# INFORMATION GIVEN
----

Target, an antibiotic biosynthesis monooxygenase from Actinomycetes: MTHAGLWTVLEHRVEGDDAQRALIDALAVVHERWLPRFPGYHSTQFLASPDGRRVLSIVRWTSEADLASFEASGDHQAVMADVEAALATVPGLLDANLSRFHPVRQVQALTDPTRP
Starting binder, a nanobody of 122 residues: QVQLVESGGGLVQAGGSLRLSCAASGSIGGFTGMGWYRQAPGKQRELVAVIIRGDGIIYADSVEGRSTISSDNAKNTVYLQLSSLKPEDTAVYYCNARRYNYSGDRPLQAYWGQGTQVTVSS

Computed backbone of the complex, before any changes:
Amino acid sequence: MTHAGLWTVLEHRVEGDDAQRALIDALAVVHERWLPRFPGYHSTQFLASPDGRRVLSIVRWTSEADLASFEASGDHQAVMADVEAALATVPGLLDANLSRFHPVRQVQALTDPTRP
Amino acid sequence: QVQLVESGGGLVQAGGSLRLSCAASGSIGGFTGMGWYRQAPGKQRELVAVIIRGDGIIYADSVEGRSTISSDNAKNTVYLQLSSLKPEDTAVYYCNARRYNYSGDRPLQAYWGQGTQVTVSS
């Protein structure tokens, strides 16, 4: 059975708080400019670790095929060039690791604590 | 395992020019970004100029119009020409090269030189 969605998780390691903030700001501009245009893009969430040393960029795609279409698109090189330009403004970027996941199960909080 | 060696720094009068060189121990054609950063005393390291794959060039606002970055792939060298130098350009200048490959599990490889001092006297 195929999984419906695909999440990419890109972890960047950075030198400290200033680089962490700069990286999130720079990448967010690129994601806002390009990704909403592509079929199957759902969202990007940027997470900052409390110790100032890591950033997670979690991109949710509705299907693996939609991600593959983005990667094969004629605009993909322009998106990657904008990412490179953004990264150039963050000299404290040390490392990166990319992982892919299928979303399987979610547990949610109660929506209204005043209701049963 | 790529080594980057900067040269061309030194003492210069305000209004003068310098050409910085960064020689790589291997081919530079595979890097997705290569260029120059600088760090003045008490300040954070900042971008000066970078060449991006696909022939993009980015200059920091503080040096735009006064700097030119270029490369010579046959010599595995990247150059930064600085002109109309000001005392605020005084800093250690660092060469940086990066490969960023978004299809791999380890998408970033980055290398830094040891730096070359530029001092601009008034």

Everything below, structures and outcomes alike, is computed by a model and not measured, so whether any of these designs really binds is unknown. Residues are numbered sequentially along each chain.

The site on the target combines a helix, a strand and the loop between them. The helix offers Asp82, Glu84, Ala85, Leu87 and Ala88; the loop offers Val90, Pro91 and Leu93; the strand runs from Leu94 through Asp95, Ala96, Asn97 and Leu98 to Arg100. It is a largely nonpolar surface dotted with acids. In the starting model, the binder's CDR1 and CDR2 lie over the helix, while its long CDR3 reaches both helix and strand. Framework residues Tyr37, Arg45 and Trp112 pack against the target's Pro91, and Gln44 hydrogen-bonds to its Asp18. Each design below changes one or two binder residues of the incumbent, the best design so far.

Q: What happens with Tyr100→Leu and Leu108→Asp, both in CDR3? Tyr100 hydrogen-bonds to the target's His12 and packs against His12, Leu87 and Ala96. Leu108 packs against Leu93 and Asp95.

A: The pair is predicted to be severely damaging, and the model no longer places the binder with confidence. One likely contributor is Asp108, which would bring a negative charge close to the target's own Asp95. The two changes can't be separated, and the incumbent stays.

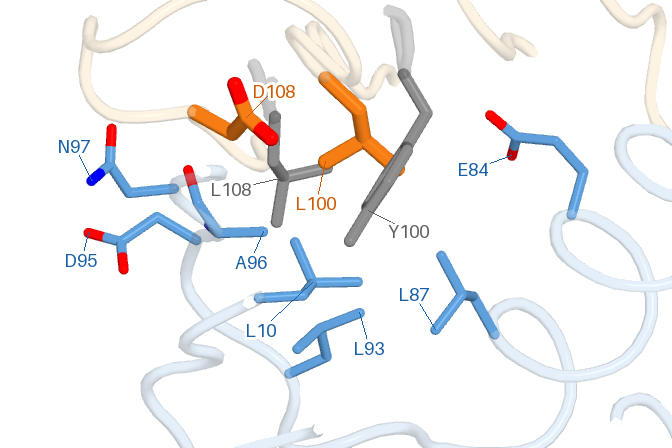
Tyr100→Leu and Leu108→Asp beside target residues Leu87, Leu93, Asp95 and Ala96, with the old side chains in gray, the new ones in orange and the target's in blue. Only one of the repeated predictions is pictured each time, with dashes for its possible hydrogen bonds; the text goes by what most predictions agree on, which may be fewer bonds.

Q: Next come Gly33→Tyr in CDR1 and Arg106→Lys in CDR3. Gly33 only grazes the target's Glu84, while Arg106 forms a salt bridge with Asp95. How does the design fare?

----

# TASK OBJECTIVE
Once the pictures are removed, copy the listing exactly.

# RESPONSE TO THIS TASK
Target, an antibiotic biosynthesis monooxygenase from Actinomycetes: MTHAGLWTVLEHRVEGDDAQRALIDALAVVHERWLPRFPGYHSTQFLASPDGRRVLSIVRWTSEADLASFEASGDHQAVMADVEAALATVPGLLDANLSRFHPVRQVQALTDPTRP
Starting binder, a nanobody of 122 residues: QVQLVESGGGLVQAGGSLRLSCAASGSIGGFTGMGWYRQAPGKQRELVAVIIRGDGIIYADSVEGRSTISSDNAKNTVYLQLSSLKPEDTAVYYCNARRYNYSGDRPLQAYWGQGTQVTVSS

Computed backbone of the complex, before any changes:
Amino acid sequence: MTHAGLWTVLEHRVEGDDAQRALIDALAVVHERWLPRFPGYHSTQFLASPDGRRVLSIVRWTSEADLASFEASGDHQAVMADVEAALATVPGLLDANLSRFHPVRQVQALTDPTRP
Amino acid sequence: QVQLVESGGGLVQAGGSLRLSCAASGSIGGFTGMGWYRQAPGKQRELVAVIIRGDGIIYADSVEGRSTISSDNAKNTVYLQLSSLKPEDTAVYYCNARRYNYSGDRPLQAYWGQGTQVTVSS
């Protein structure tokens, strides 16, 4: 059975708080400019670790095929060039690791604590 | 395992020019970004100029119009020409090269030189 969605998780390691903030700001501009245009893009969430040393960029795609279409698109090189330009403004970027996941199960909080 | 060696720094009068060189121990054609950063005393390291794959060039606002970055792939060298130098350009200048490959599990490889001092006297 195929999984419906695909999440990419890109972890960047950075030198400290200033680089962490700069990286999130720079990448967010690129994601806002390009990704909403592509079929199957759902969202990007940027997470900052409390110790100032890591950033997670979690991109949710509705299907693996939609991600593959983005990667094969004629605009993909322009998106990657904008990412490179953004990264150039963050000299404290040390490392990166990319992982892919299928979303399987979610547990949610109660929506209204005043209701049963 | 790529080594980057900067040269061309030194003492210069305000209004003068310098050409910085960064020689790589291997081919530079595979890097997705290569260029120059600088760090003045008490300040954070900042971008000066970078060449991006696909022939993009980015200059920091503080040096735009006064700097030119270029490369010579046959010599595995990247150059930064600085002109109309000001005392605020005084800093250690660092060469940086990066490969960023978004299809791999380890998408970033980055290398830094040891730096070359530029001092601009008034």

Everything below, structures and outcomes alike, is computed by a model and not measured, so whether any of these designs really binds is unknown. Residues are numbered sequentially along each chain.

The site on the target combines a helix, a strand and the loop between them. The helix offers Asp82, Glu84, Ala85, Leu87 and Ala88; the loop offers Val90, Pro91 and Leu93; the strand runs from Leu94 through Asp95, Ala96, Asn97 and Leu98 to Arg100. It is a largely nonpolar surface dotted with acids. In the starting model, the binder's CDR1 and CDR2 lie over the helix, while its long CDR3 reaches both helix and strand. Framework residues Tyr37, Arg45 and Trp112 pack against the target's Pro91, and Gln44 hydrogen-bonds to its Asp18. Each design below changes one or two binder residues of the incumbent, the best design so far.

Q: What happens with Tyr100→Leu and Leu108→Asp, both in CDR3? Tyr100 hydrogen-bonds to the target's His12 and packs against His12, Leu87 and Ala96. Leu108 packs against Leu93 and Asp95.

A: The pair is predicted to be severely damaging, and the model no longer places the binder with confidence. One likely contributor is Asp108, which would bring a negative charge close to the target's own Asp95. The two changes can't be separated, and the incumbent stays.

Tyr100→Leu and Leu108→Asp beside target residues Leu87, Leu93, Asp95 and Ala96, with the old side chains in gray, the new ones in orange and the target's in blue. Only one of the repeated predictions is pictured each time, with dashes for its possible hydrogen bonds; the text goes by what most predictions agree on, which may be fewer bonds.

Q: Next come Gly33→Tyr in CDR1 and Arg106→Lys in CDR3. Gly33 only grazes the target's Glu84, while Arg106 forms a salt bridge with Asp95. How does the design fare?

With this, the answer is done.